Those who know me and knew of my work for The Bear Pit TV last season know that I tried to reinforce Hughes’ leadership as much as possible. Some fans couldn’t see that Stoke were suffering from issues beyond their control and that Hughes had provided such sweet times before. But there’s only so many 4-0 losses you can hide away from. I said Stoke needed revamping, because whatever was happening at the time was simply not working and the club were indeed sleepwalking into colossal trouble. Stoke did get that change though, it came through a change in playing personnel rather than coaching staff. It’s given many fans new belief to be hopeful for the new season, and one with Mark Hughes and Peter Coates leading the way.

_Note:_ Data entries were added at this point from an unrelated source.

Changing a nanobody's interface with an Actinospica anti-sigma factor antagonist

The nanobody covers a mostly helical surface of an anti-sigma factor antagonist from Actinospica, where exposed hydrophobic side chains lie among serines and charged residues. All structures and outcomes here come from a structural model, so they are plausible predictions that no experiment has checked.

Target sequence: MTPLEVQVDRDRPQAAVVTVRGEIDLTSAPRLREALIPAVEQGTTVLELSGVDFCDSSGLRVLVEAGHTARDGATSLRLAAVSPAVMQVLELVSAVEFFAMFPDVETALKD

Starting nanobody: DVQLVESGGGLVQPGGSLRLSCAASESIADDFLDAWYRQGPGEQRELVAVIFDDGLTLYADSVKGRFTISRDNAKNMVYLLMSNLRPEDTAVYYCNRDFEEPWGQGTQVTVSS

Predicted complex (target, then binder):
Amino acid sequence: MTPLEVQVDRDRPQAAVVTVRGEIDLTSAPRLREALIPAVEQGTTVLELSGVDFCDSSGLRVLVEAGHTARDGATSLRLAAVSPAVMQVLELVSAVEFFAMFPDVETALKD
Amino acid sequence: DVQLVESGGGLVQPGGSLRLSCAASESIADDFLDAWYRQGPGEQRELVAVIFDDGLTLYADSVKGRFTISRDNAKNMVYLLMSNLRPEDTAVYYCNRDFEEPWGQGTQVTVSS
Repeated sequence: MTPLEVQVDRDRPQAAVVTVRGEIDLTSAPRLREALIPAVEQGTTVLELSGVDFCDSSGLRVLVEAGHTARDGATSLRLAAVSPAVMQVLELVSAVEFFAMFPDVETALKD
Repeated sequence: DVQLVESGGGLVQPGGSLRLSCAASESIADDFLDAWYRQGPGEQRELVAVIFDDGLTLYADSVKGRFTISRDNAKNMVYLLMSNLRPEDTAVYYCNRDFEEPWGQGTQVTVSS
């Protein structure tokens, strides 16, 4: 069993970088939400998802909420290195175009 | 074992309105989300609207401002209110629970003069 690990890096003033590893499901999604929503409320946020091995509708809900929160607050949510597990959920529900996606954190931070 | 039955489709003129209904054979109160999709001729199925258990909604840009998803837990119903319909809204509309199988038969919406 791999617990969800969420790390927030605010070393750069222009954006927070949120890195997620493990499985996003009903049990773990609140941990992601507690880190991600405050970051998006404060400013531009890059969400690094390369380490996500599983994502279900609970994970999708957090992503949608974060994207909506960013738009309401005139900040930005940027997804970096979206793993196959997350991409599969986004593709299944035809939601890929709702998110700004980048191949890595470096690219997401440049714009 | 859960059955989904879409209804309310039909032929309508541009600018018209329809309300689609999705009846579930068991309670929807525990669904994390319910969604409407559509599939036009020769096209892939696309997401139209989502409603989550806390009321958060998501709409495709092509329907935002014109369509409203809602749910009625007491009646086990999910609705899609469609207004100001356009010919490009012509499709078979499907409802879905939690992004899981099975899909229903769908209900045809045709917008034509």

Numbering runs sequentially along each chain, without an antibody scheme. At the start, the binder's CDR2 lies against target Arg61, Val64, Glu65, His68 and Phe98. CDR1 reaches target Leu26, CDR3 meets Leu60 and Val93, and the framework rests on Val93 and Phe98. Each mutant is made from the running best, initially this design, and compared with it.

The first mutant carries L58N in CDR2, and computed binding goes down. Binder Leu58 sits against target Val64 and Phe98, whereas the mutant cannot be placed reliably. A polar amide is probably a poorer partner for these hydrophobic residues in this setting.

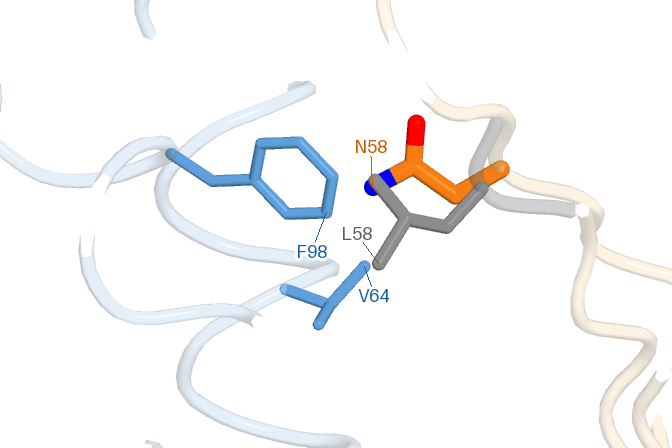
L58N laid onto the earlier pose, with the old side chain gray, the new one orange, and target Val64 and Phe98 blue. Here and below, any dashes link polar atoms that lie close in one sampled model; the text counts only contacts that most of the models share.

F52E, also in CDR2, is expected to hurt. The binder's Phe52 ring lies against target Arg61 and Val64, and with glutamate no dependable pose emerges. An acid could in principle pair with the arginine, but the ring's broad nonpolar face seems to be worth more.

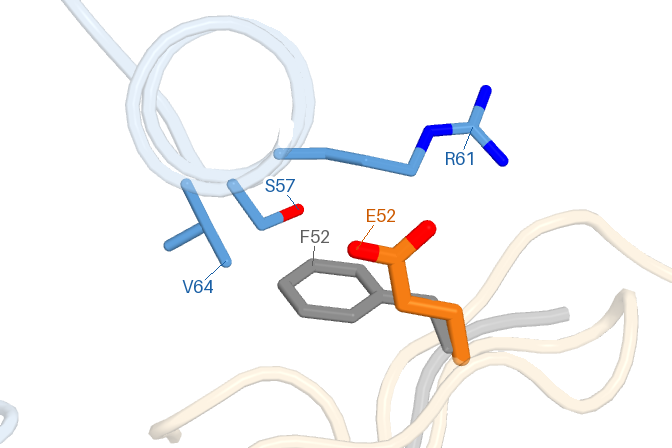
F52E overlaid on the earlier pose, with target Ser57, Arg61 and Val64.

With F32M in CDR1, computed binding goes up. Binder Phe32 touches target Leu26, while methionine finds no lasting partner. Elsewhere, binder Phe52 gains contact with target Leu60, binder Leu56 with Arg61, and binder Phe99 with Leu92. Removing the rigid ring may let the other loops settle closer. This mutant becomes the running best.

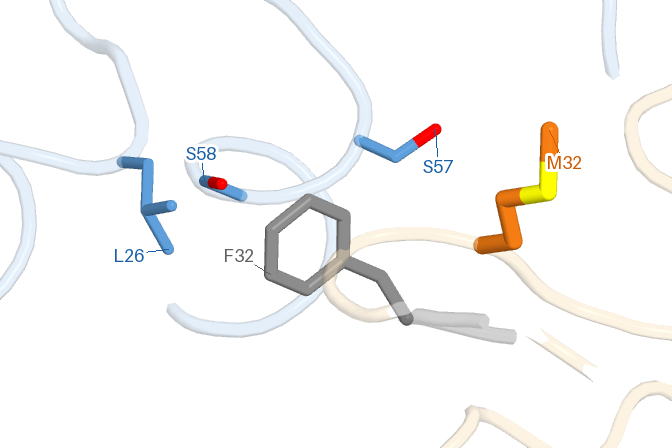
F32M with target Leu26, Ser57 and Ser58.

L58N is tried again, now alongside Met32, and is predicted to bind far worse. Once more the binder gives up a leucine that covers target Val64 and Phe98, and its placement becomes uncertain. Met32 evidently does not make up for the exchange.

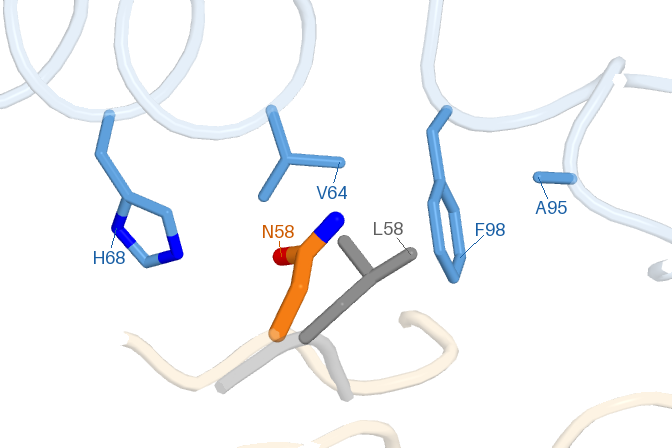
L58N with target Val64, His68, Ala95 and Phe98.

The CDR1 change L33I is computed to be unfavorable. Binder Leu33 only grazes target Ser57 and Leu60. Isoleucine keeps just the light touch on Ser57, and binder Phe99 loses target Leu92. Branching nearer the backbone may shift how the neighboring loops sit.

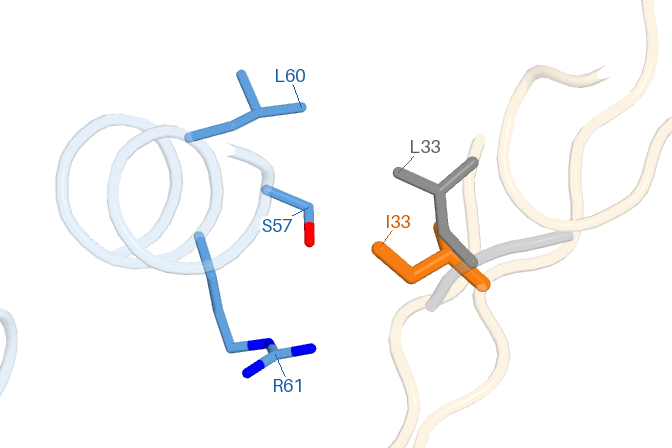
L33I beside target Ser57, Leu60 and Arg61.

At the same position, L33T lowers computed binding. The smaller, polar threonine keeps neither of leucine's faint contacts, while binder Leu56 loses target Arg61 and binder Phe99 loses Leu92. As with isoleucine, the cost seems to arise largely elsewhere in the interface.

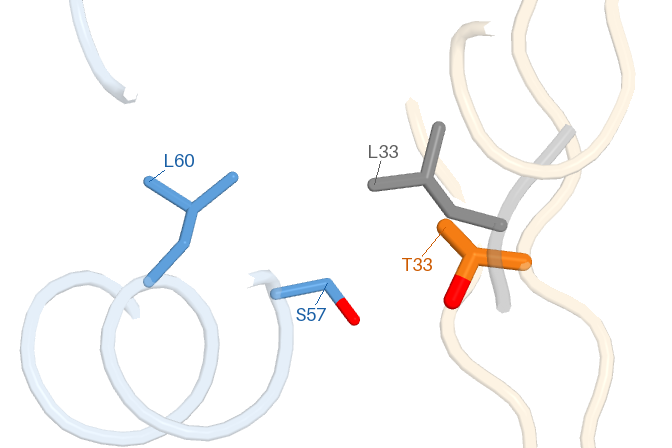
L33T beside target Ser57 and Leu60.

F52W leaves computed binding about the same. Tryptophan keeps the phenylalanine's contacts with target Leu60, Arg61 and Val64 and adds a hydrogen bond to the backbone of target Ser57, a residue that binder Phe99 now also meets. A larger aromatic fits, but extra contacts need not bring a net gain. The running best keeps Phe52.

Stoke have played two games so far this season, and they both epitomise what fans are really concerned about and what fans really want. Losing 1-0 to Everton at Goodison Park was disappointing, but it was always plausible. It was the manner of the defeat that frustrated fans: struggling to trouble Jordan Pickford, making amateur mistakes at the back and seeing fans leave the game with very few mental souvenirs. It was dull, and we had 18 months of it. The game at the bet365 Stadium against Arsenal was a completely different affair. Stoke weren’t dominant in possession but they did enough to get bums off seats and their resilience at the back was reminiscent of the times where the club were just beginning to blossom in the Premier League. Plus we won in the first six games of a season, for a change. Most of all, the game was exciting, the game was memorable… the game was emotional. That’s all fans really want when it’s all said and done, we want to feel. If Mark Hughes and Stoke can reignite that dampening fire, as it was proved possible on Saturday night, we’ll all be singing from the same hymn sheet once more.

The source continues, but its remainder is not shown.